Les caméras de lecture automatique des plaques d’immatriculation de Flock Safety sont devenues des cibles de la colère publique et, de plus en plus, des actes de vandalisme, lorsque des personnes les dérobent ou les détruisent en pleine nuit. L’entreprise avait envisagé, à un moment donné, de maintenir ses yeux ouverts d’une manière plus difficile à déceler, en équipant des dashcams sur des véhicules de covoiturage et de livraison de la capacité à scanner les plaques pendant qu’ils sont sur la route.

Lors d’une présentation de présentation apparemment préparée pour le Bureau du Procureur Général de Géorgie, Flock aurait vanté un partenariat prévu avec Nexar, un fabricant populaire de dashcams. L’accord théorique aurait utilisé le réseau de caméras de Nexar pour scanner les plaques des véhicules pendant que les conducteurs vaquèrent à leurs activités. Flock aurait apparemment suggéré de créer un réseau de plus de 350 000 chauffeurs Uber, Lyft et autres services de livraison qui serviraient tous d’yeux pour l’entreprise.

Le partenariat entre Flock et Nexar n’a finalement jamais vu le jour. Mais le fait qu’il ait échoué ne minimise pas réellement l’inquiétude quant au fait que l’entreprise ait tenté de le faire aboutir. Il est important de noter qu’il n’est pas clair si les conducteurs seraient informés du fait que leur caméra agirait comme un indicateur ou non — il est possible que les balayages aient lieu sans aucune indication évidente que ce qui était capturé sur leur dashcam était partagé avec Flock — et vraisemblablement avec les forces de l’ordre.

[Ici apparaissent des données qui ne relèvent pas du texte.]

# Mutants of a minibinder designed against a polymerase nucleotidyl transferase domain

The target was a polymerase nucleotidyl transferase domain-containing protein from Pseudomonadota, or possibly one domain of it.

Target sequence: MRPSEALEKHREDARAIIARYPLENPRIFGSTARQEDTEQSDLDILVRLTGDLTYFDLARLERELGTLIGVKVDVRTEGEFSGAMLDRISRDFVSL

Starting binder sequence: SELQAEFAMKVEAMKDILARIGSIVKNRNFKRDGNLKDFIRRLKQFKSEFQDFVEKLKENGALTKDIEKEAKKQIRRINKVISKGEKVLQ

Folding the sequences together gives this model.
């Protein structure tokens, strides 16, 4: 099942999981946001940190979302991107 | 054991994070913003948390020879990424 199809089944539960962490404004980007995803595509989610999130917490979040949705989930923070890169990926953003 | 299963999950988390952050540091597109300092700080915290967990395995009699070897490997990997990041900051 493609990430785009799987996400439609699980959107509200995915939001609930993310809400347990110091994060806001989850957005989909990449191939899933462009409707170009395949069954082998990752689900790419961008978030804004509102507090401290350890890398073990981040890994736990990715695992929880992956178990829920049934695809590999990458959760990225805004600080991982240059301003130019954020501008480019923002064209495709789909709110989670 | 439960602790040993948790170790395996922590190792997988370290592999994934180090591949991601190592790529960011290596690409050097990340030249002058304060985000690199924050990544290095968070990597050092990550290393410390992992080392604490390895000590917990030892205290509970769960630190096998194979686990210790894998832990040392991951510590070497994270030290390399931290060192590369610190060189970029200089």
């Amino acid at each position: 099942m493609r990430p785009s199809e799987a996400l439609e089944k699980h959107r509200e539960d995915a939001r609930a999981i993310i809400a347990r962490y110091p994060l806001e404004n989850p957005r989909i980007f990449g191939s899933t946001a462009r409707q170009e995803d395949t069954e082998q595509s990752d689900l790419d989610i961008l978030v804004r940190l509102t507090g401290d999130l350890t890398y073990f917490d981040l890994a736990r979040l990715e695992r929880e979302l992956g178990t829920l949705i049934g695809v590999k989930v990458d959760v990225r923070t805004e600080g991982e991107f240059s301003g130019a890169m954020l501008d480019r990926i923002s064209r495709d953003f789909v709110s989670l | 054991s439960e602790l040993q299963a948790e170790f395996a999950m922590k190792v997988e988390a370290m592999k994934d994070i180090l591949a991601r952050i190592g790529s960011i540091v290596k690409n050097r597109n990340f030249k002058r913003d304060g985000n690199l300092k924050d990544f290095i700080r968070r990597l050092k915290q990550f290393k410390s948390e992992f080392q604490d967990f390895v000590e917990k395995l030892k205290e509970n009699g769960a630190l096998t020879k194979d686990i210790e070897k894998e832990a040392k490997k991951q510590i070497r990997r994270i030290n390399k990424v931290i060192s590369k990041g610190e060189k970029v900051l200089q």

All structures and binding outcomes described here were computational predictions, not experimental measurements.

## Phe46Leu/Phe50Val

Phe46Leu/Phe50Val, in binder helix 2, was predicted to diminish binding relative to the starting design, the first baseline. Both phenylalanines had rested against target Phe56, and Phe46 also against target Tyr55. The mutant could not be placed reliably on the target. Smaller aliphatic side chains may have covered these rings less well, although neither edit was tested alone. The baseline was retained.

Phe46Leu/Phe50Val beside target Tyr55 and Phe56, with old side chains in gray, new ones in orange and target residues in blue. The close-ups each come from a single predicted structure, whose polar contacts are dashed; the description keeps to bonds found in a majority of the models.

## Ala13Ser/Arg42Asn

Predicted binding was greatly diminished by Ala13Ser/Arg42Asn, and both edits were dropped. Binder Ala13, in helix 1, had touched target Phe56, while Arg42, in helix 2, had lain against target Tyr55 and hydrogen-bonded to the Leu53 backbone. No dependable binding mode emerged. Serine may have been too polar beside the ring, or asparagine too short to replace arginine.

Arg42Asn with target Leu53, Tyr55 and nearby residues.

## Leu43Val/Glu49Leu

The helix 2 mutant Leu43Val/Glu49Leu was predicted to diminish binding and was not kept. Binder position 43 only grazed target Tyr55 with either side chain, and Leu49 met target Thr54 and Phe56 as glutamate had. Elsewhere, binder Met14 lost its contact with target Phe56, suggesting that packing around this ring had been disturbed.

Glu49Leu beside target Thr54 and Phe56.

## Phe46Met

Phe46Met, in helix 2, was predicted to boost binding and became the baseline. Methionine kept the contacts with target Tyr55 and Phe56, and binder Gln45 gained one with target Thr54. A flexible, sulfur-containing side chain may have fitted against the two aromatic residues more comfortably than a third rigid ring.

Gizmodo a contacté Flock pour obtenir des informations supplémentaires mais n’a pas reçu de réponse au moment de la publication.

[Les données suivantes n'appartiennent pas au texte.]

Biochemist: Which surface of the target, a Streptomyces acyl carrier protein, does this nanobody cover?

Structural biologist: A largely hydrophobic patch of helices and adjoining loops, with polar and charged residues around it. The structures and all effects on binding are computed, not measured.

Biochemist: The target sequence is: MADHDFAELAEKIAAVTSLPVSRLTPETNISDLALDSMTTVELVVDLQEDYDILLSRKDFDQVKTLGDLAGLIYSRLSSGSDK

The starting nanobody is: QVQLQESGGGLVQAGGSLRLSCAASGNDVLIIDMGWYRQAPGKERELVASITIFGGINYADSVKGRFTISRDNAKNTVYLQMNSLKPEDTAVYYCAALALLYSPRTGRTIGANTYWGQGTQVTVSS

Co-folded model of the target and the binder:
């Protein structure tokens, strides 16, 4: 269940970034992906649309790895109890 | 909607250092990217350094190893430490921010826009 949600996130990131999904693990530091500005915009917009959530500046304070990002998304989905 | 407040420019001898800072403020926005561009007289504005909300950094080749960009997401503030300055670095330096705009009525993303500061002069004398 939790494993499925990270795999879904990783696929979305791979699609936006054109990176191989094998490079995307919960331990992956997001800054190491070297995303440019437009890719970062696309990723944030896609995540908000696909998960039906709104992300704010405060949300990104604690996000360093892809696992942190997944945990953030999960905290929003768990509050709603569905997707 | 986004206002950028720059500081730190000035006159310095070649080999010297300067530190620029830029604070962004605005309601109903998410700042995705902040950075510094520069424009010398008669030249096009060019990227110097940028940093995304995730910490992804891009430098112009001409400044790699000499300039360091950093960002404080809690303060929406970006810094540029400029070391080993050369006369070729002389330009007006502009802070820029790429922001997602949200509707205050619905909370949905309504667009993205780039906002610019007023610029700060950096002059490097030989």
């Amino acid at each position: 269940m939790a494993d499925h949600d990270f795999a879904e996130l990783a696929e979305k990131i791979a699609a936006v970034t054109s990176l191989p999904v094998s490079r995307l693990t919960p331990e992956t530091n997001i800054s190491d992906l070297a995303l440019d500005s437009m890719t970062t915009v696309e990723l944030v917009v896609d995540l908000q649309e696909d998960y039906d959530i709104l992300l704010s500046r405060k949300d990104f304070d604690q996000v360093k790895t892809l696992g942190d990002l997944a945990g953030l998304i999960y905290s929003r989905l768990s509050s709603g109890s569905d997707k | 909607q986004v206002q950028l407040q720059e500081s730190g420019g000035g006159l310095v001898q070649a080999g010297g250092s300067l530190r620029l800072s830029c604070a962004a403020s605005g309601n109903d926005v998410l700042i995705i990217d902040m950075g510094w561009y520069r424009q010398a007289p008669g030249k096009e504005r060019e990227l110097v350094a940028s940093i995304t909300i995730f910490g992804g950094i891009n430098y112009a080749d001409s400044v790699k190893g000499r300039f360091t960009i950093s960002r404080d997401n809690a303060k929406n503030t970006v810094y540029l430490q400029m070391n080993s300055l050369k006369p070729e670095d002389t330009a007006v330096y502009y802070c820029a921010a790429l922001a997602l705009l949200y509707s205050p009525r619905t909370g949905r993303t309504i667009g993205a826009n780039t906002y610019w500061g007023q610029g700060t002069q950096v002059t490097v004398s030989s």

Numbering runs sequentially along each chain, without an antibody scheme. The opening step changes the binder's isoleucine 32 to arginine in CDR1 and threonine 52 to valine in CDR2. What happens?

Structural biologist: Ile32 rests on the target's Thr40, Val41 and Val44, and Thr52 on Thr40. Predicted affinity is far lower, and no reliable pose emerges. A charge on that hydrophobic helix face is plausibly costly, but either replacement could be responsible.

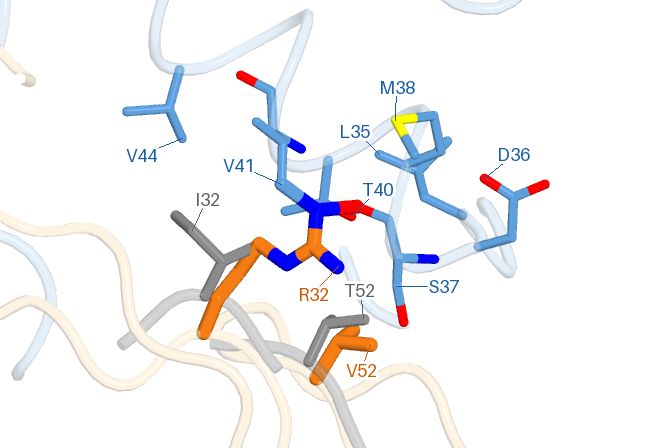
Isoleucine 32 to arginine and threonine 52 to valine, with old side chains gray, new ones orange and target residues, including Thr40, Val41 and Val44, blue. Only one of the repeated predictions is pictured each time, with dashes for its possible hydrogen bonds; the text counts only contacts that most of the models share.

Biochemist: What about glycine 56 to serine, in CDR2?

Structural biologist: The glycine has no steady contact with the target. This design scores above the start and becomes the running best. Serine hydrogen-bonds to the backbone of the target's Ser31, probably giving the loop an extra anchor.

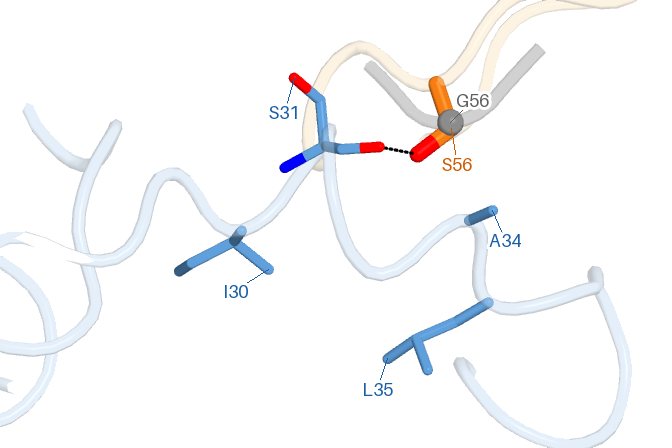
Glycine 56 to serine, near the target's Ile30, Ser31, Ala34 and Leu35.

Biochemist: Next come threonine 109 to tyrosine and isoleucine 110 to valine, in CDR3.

Nexar est déjà engagé dans un projet assez colossal consistant à collecter des données auprès de ses conducteurs. L’entreprise affirme anonymiser les données recueillies par ses dashcams et les vendre à des tiers et publie une carte en temps réel entièrement générée par les utilisateurs, appelée CityStream. La question de savoir si les conducteurs savent qu’ils contribuent à cela ou non est incertaine — selon 404 Media, dans certaines juridictions, les utilisateurs contribuent automatiquement leurs données à CityStream et doivent se désinscrire s’ils ne souhaitent pas les partager.

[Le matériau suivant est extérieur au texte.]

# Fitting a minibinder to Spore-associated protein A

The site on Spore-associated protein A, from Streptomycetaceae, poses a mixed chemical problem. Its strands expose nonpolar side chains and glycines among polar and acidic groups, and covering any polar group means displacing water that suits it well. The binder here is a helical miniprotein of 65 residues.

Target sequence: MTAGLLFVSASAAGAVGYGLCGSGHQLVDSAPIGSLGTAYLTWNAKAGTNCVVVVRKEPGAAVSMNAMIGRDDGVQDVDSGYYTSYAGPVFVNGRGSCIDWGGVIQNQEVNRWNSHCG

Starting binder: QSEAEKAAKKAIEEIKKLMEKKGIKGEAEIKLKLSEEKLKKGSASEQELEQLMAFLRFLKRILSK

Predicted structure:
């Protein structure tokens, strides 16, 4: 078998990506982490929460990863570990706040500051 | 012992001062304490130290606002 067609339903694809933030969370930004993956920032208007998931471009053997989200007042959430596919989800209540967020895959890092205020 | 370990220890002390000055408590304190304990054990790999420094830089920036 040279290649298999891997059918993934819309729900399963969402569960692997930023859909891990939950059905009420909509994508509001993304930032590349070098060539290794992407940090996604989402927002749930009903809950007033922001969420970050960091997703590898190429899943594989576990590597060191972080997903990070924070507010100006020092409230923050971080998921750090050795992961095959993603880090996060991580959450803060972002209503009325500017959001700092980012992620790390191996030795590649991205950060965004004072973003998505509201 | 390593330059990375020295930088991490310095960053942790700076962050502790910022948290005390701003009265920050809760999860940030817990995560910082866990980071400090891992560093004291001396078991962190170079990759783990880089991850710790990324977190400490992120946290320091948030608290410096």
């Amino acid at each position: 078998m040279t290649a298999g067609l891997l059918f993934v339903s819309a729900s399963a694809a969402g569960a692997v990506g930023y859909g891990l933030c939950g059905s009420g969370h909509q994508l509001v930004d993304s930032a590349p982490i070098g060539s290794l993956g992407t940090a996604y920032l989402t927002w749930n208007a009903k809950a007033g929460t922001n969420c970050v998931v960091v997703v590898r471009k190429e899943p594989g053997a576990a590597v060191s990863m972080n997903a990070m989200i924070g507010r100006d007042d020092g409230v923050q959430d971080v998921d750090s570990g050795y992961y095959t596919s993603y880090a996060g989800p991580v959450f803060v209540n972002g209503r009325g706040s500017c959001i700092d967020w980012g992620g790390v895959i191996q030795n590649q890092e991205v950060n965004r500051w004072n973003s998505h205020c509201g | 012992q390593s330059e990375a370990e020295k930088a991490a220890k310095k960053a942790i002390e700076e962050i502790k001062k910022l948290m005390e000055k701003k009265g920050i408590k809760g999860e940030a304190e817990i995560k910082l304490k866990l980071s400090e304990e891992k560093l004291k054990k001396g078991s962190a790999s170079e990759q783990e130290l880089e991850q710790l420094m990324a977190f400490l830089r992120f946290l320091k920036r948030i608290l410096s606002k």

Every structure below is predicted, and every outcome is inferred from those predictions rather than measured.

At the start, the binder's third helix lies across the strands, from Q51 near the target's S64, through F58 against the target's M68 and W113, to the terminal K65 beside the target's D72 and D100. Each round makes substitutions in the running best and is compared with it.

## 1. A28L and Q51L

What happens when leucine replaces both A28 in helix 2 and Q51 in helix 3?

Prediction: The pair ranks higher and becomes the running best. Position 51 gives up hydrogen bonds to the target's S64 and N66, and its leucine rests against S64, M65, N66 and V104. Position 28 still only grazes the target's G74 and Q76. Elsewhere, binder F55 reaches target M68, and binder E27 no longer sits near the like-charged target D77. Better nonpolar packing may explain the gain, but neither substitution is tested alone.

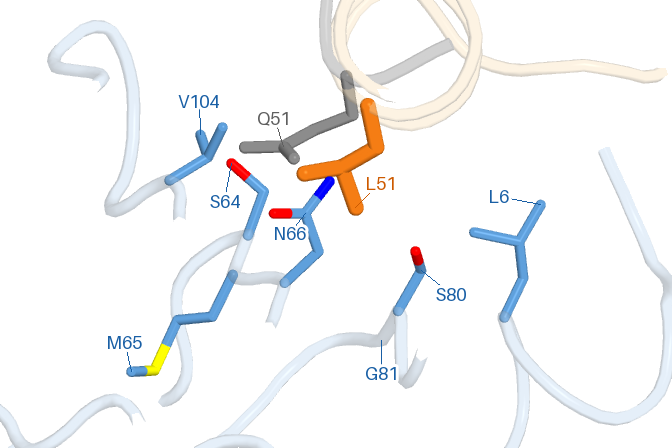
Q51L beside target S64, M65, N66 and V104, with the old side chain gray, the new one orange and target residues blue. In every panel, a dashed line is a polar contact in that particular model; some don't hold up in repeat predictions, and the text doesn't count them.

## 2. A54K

Flock n’est pas la seule entreprise à apparemment concevoir l’idée de transformer des véhicules en surveillance mobile au nom de la “sécurité”. Plus tôt cette année, une société appelée BusPatrol — qui utilise des caméras sur des bus scolaires pour identifier les personnes qui franchissent l’armature Stop déployée — a été critiquée lorsqu’il a été révélé qu’elle envisageait de permettre aux forces de l’ordre d’utiliser ces caméras pour scanner les plaques d’immatriculation. Compte tenu des abus que les forces de l’ordre à travers le pays ont déjà commis avec l’accès aux caméras de Flock, il semble que la dernière chose dont elles aient besoin soit davantage d’angles de caméras à examiner.

Gandi Shah

Entrepreneur franco-indien basé à Paris, je suis passionné par l’informatique et l’écosystème technologique depuis de nombreuses années. À travers Le Bar de Gandi, je partage mes analyses, mes découvertes d’outils et mon regard sur les innovations qui façonnent le monde numérique. Mon objectif est simple : expliquer la tech de manière claire et mettre en lumière les tendances qui comptent vraiment.